START DATA SHOWN

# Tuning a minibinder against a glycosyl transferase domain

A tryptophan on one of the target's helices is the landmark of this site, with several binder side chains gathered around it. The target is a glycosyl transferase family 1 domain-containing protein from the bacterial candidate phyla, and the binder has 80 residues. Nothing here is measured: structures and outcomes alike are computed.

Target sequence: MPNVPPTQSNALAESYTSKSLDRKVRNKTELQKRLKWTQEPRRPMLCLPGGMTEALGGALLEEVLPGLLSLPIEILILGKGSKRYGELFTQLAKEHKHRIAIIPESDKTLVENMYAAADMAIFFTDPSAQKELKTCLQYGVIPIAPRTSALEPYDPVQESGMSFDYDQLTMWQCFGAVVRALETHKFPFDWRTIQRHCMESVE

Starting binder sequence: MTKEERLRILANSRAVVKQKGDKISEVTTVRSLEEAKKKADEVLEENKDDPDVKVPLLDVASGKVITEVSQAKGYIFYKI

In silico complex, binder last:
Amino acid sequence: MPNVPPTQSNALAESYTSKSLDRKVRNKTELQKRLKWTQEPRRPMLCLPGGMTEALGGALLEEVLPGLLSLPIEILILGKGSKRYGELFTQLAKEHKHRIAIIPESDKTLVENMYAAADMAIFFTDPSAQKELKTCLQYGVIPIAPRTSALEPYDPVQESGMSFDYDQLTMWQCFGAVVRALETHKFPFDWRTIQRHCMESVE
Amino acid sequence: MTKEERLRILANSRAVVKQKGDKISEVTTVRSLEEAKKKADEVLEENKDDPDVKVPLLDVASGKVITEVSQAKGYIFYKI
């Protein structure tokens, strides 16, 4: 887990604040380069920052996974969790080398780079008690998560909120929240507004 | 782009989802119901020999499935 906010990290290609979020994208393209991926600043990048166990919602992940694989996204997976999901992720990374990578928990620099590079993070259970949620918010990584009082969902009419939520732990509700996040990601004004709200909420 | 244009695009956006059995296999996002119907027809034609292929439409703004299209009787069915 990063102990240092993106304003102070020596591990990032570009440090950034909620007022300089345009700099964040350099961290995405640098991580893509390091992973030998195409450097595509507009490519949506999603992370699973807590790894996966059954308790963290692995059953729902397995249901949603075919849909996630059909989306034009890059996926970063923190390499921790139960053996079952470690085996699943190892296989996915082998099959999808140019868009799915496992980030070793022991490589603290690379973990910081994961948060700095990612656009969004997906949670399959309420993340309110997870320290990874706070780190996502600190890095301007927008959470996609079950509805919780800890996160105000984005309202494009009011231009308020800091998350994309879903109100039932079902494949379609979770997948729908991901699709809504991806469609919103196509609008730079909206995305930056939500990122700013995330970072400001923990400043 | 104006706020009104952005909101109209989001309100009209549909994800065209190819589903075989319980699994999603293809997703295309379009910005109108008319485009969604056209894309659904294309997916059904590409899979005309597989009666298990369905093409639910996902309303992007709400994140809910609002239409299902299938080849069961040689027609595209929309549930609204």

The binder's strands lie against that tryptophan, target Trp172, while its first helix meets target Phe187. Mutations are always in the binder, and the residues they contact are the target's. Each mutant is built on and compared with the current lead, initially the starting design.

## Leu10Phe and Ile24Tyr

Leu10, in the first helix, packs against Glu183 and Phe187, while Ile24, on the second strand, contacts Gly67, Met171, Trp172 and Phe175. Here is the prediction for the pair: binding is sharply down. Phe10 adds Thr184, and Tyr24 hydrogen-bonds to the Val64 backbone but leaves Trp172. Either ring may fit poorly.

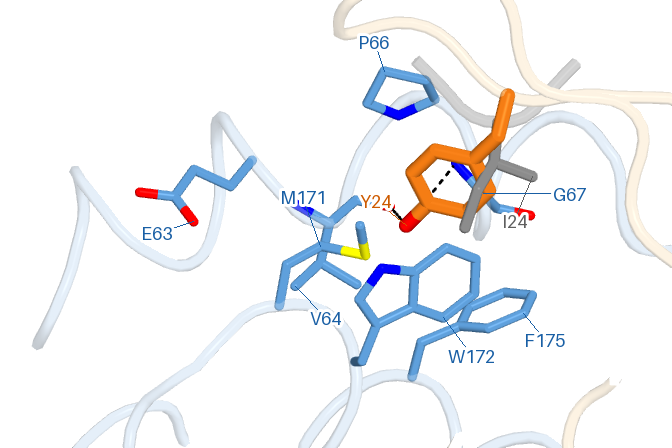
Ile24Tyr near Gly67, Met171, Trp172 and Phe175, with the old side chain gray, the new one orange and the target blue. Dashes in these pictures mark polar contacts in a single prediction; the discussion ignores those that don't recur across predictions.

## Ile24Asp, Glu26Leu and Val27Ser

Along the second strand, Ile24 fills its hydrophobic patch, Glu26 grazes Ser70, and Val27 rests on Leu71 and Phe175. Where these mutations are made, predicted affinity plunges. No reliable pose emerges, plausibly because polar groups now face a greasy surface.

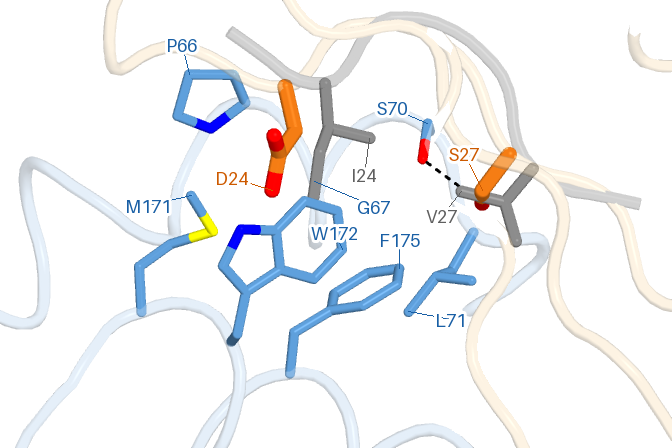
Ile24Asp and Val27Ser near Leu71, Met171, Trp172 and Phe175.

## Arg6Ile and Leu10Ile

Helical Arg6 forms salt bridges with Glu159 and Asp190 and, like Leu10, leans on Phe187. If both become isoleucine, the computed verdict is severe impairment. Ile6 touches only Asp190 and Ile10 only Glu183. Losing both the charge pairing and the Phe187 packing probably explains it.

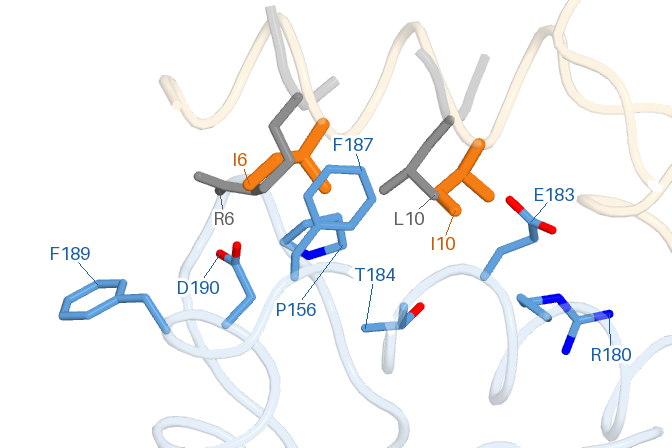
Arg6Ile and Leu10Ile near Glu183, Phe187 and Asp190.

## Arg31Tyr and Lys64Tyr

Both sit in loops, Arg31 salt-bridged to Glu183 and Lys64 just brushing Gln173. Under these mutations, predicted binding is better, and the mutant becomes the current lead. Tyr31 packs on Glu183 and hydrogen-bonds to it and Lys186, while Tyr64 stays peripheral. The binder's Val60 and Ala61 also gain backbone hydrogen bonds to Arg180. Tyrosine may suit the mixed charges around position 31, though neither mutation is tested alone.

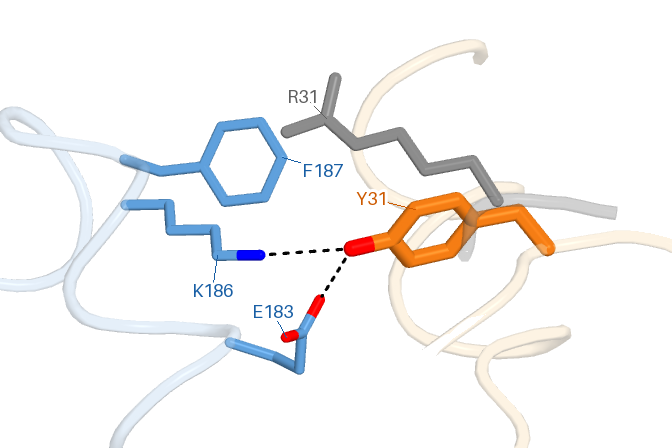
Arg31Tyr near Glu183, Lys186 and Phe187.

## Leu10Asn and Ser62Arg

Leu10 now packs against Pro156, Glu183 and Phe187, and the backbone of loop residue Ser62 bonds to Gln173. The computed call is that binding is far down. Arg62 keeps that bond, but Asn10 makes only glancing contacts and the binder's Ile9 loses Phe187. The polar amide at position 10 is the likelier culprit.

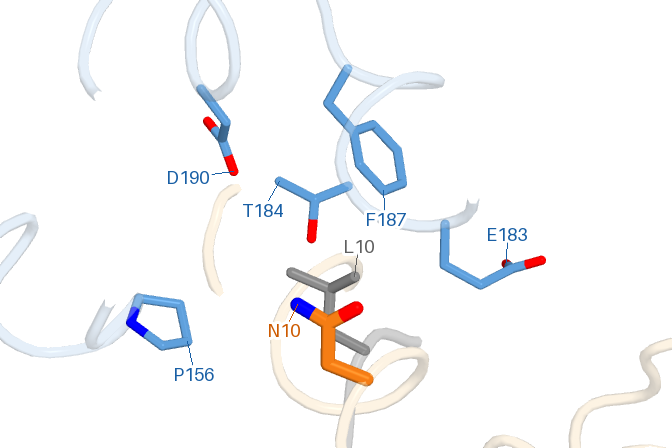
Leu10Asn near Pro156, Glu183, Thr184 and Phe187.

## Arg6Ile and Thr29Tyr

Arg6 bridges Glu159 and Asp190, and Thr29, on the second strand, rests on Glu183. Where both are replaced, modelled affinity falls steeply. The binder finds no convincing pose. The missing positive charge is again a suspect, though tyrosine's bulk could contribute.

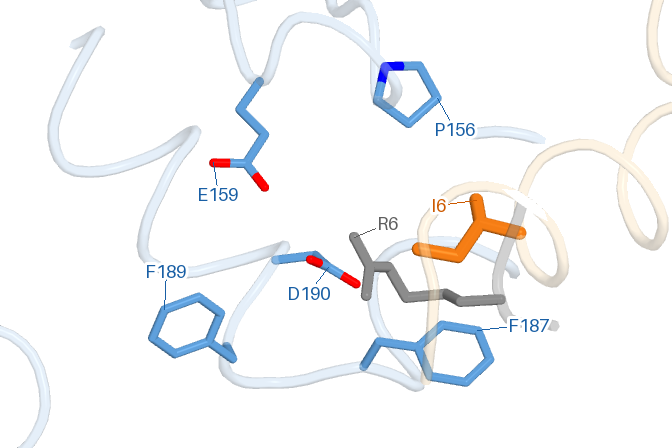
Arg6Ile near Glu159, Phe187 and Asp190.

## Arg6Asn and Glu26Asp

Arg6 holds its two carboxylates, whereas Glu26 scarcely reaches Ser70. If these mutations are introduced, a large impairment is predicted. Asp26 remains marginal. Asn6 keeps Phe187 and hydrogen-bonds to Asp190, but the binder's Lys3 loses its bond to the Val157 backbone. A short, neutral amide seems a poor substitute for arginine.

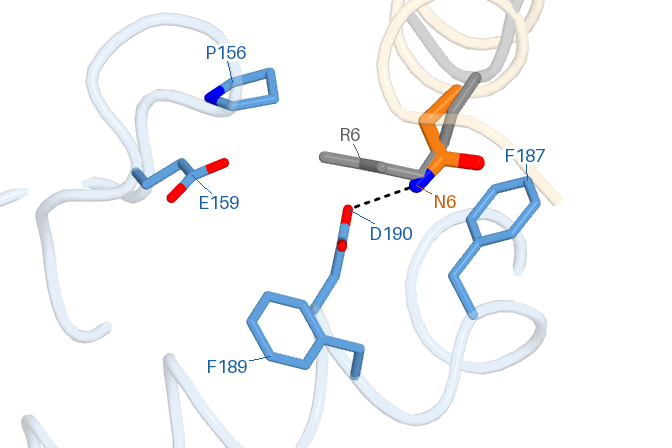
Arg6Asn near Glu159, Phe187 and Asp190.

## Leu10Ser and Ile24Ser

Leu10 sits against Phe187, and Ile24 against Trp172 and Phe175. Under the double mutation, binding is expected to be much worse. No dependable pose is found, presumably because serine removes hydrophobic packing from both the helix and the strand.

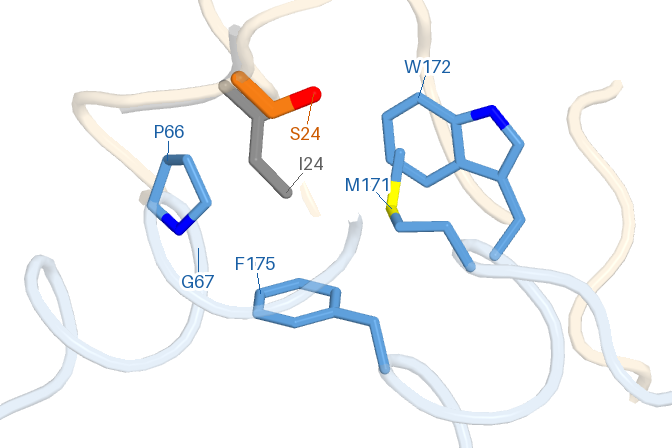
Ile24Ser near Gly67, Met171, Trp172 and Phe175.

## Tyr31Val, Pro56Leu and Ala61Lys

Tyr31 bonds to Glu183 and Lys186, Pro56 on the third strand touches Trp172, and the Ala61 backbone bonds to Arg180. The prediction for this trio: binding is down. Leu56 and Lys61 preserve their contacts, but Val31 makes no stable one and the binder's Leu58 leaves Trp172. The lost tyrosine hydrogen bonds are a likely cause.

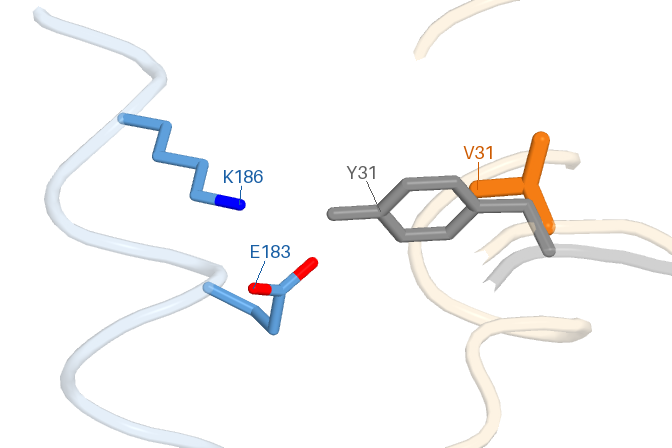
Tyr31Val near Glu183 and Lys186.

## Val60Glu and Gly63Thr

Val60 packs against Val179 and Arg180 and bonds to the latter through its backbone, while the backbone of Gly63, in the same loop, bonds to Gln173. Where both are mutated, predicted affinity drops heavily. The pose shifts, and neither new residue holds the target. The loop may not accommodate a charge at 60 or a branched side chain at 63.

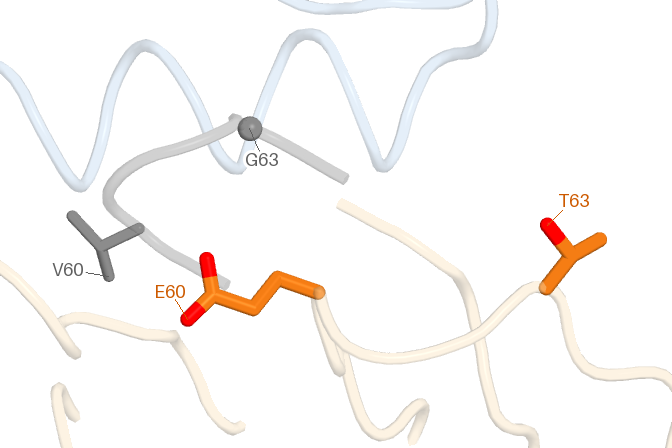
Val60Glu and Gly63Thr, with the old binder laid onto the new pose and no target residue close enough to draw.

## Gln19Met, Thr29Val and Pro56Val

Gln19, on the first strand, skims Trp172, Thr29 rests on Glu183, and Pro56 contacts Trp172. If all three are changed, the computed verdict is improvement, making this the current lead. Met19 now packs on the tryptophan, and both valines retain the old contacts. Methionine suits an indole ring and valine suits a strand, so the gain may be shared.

END DATA SHOWN

WORK ITEM: Output all of the entries verbatim, leaving out any images.

TASK RESPONSE:
# Tuning a minibinder against a glycosyl transferase domain

A tryptophan on one of the target's helices is the landmark of this site, with several binder side chains gathered around it. The target is a glycosyl transferase family 1 domain-containing protein from the bacterial candidate phyla, and the binder has 80 residues. Nothing here is measured: structures and outcomes alike are computed.

Target sequence: MPNVPPTQSNALAESYTSKSLDRKVRNKTELQKRLKWTQEPRRPMLCLPGGMTEALGGALLEEVLPGLLSLPIEILILGKGSKRYGELFTQLAKEHKHRIAIIPESDKTLVENMYAAADMAIFFTDPSAQKELKTCLQYGVIPIAPRTSALEPYDPVQESGMSFDYDQLTMWQCFGAVVRALETHKFPFDWRTIQRHCMESVE

Starting binder sequence: MTKEERLRILANSRAVVKQKGDKISEVTTVRSLEEAKKKADEVLEENKDDPDVKVPLLDVASGKVITEVSQAKGYIFYKI

In silico complex, binder last:
Amino acid sequence: MPNVPPTQSNALAESYTSKSLDRKVRNKTELQKRLKWTQEPRRPMLCLPGGMTEALGGALLEEVLPGLLSLPIEILILGKGSKRYGELFTQLAKEHKHRIAIIPESDKTLVENMYAAADMAIFFTDPSAQKELKTCLQYGVIPIAPRTSALEPYDPVQESGMSFDYDQLTMWQCFGAVVRALETHKFPFDWRTIQRHCMESVE
Amino acid sequence: MTKEERLRILANSRAVVKQKGDKISEVTTVRSLEEAKKKADEVLEENKDDPDVKVPLLDVASGKVITEVSQAKGYIFYKI
């Protein structure tokens, strides 16, 4: 887990604040380069920052996974969790080398780079008690998560909120929240507004 | 782009989802119901020999499935 906010990290290609979020994208393209991926600043990048166990919602992940694989996204997976999901992720990374990578928990620099590079993070259970949620918010990584009082969902009419939520732990509700996040990601004004709200909420 | 244009695009956006059995296999996002119907027809034609292929439409703004299209009787069915 990063102990240092993106304003102070020596591990990032570009440090950034909620007022300089345009700099964040350099961290995405640098991580893509390091992973030998195409450097595509507009490519949506999603992370699973807590790894996966059954308790963290692995059953729902397995249901949603075919849909996630059909989306034009890059996926970063923190390499921790139960053996079952470690085996699943190892296989996915082998099959999808140019868009799915496992980030070793022991490589603290690379973990910081994961948060700095990612656009969004997906949670399959309420993340309110997870320290990874706070780190996502600190890095301007927008959470996609079950509805919780800890996160105000984005309202494009009011231009308020800091998350994309879903109100039932079902494949379609979770997948729908991901699709809504991806469609919103196509609008730079909206995305930056939500990122700013995330970072400001923990400043 | 104006706020009104952005909101109209989001309100009209549909994800065209190819589903075989319980699994999603293809997703295309379009910005109108008319485009969604056209894309659904294309997916059904590409899979005309597989009666298990369905093409639910996902309303992007709400994140809910609002239409299902299938080849069961040689027609595209929309549930609204």

The binder's strands lie against that tryptophan, target Trp172, while its first helix meets target Phe187. Mutations are always in the binder, and the residues they contact are the target's. Each mutant is built on and compared with the current lead, initially the starting design.

## Leu10Phe and Ile24Tyr

Leu10, in the first helix, packs against Glu183 and Phe187, while Ile24, on the second strand, contacts Gly67, Met171, Trp172 and Phe175. Here is the prediction for the pair: binding is sharply down. Phe10 adds Thr184, and Tyr24 hydrogen-bonds to the Val64 backbone but leaves Trp172. Either ring may fit poorly.

Ile24Tyr near Gly67, Met171, Trp172 and Phe175, with the old side chain gray, the new one orange and the target blue. Dashes in these pictures mark polar contacts in a single prediction; the discussion ignores those that don't recur across predictions.

## Ile24Asp, Glu26Leu and Val27Ser

Along the second strand, Ile24 fills its hydrophobic patch, Glu26 grazes Ser70, and Val27 rests on Leu71 and Phe175. Where these mutations are made, predicted affinity plunges. No reliable pose emerges, plausibly because polar groups now face a greasy surface.

Ile24Asp and Val27Ser near Leu71, Met171, Trp172 and Phe175.

## Arg6Ile and Leu10Ile

Helical Arg6 forms salt bridges with Glu159 and Asp190 and, like Leu10, leans on Phe187. If both become isoleucine, the computed verdict is severe impairment. Ile6 touches only Asp190 and Ile10 only Glu183. Losing both the charge pairing and the Phe187 packing probably explains it.

Arg6Ile and Leu10Ile near Glu183, Phe187 and Asp190.

## Arg31Tyr and Lys64Tyr

Both sit in loops, Arg31 salt-bridged to Glu183 and Lys64 just brushing Gln173. Under these mutations, predicted binding is better, and the mutant becomes the current lead. Tyr31 packs on Glu183 and hydrogen-bonds to it and Lys186, while Tyr64 stays peripheral. The binder's Val60 and Ala61 also gain backbone hydrogen bonds to Arg180. Tyrosine may suit the mixed charges around position 31, though neither mutation is tested alone.

Arg31Tyr near Glu183, Lys186 and Phe187.

## Leu10Asn and Ser62Arg

Leu10 now packs against Pro156, Glu183 and Phe187, and the backbone of loop residue Ser62 bonds to Gln173. The computed call is that binding is far down. Arg62 keeps that bond, but Asn10 makes only glancing contacts and the binder's Ile9 loses Phe187. The polar amide at position 10 is the likelier culprit.

Leu10Asn near Pro156, Glu183, Thr184 and Phe187.

## Arg6Ile and Thr29Tyr

Arg6 bridges Glu159 and Asp190, and Thr29, on the second strand, rests on Glu183. Where both are replaced, modelled affinity falls steeply. The binder finds no convincing pose. The missing positive charge is again a suspect, though tyrosine's bulk could contribute.

Arg6Ile near Glu159, Phe187 and Asp190.

## Arg6Asn and Glu26Asp

Arg6 holds its two carboxylates, whereas Glu26 scarcely reaches Ser70. If these mutations are introduced, a large impairment is predicted. Asp26 remains marginal. Asn6 keeps Phe187 and hydrogen-bonds to Asp190, but the binder's Lys3 loses its bond to the Val157 backbone. A short, neutral amide seems a poor substitute for arginine.

Arg6Asn near Glu159, Phe187 and Asp190.

## Leu10Ser and Ile24Ser

Leu10 sits against Phe187, and Ile24 against Trp172 and Phe175. Under the double mutation, binding is expected to be much worse. No dependable pose is found, presumably because serine removes hydrophobic packing from both the helix and the strand.

Ile24Ser near Gly67, Met171, Trp172 and Phe175.

## Tyr31Val, Pro56Leu and Ala61Lys

Tyr31 bonds to Glu183 and Lys186, Pro56 on the third strand touches Trp172, and the Ala61 backbone bonds to Arg180. The prediction for this trio: binding is down. Leu56 and Lys61 preserve their contacts, but Val31 makes no stable one and the binder's Leu58 leaves Trp172. The lost tyrosine hydrogen bonds are a likely cause.

Tyr31Val near Glu183 and Lys186.

## Val60Glu and Gly63Thr

Val60 packs against Val179 and Arg180 and bonds to the latter through its backbone, while the backbone of Gly63, in the same loop, bonds to Gln173. Where both are mutated, predicted affinity drops heavily. The pose shifts, and neither new residue holds the target. The loop may not accommodate a charge at 60 or a branched side chain at 63.

Val60Glu and Gly63Thr, with the old binder laid onto the new pose and no target residue close enough to draw.

## Gln19Met, Thr29Val and Pro56Val

Gln19, on the first strand, skims Trp172, Thr29 rests on Glu183, and Pro56 contacts Trp172. If all three are changed, the computed verdict is improvement, making this the current lead. Met19 now packs on the tryptophan, and both valines retain the old contacts. Methionine suits an indole ring and valine suits a strand, so the gain may be shared.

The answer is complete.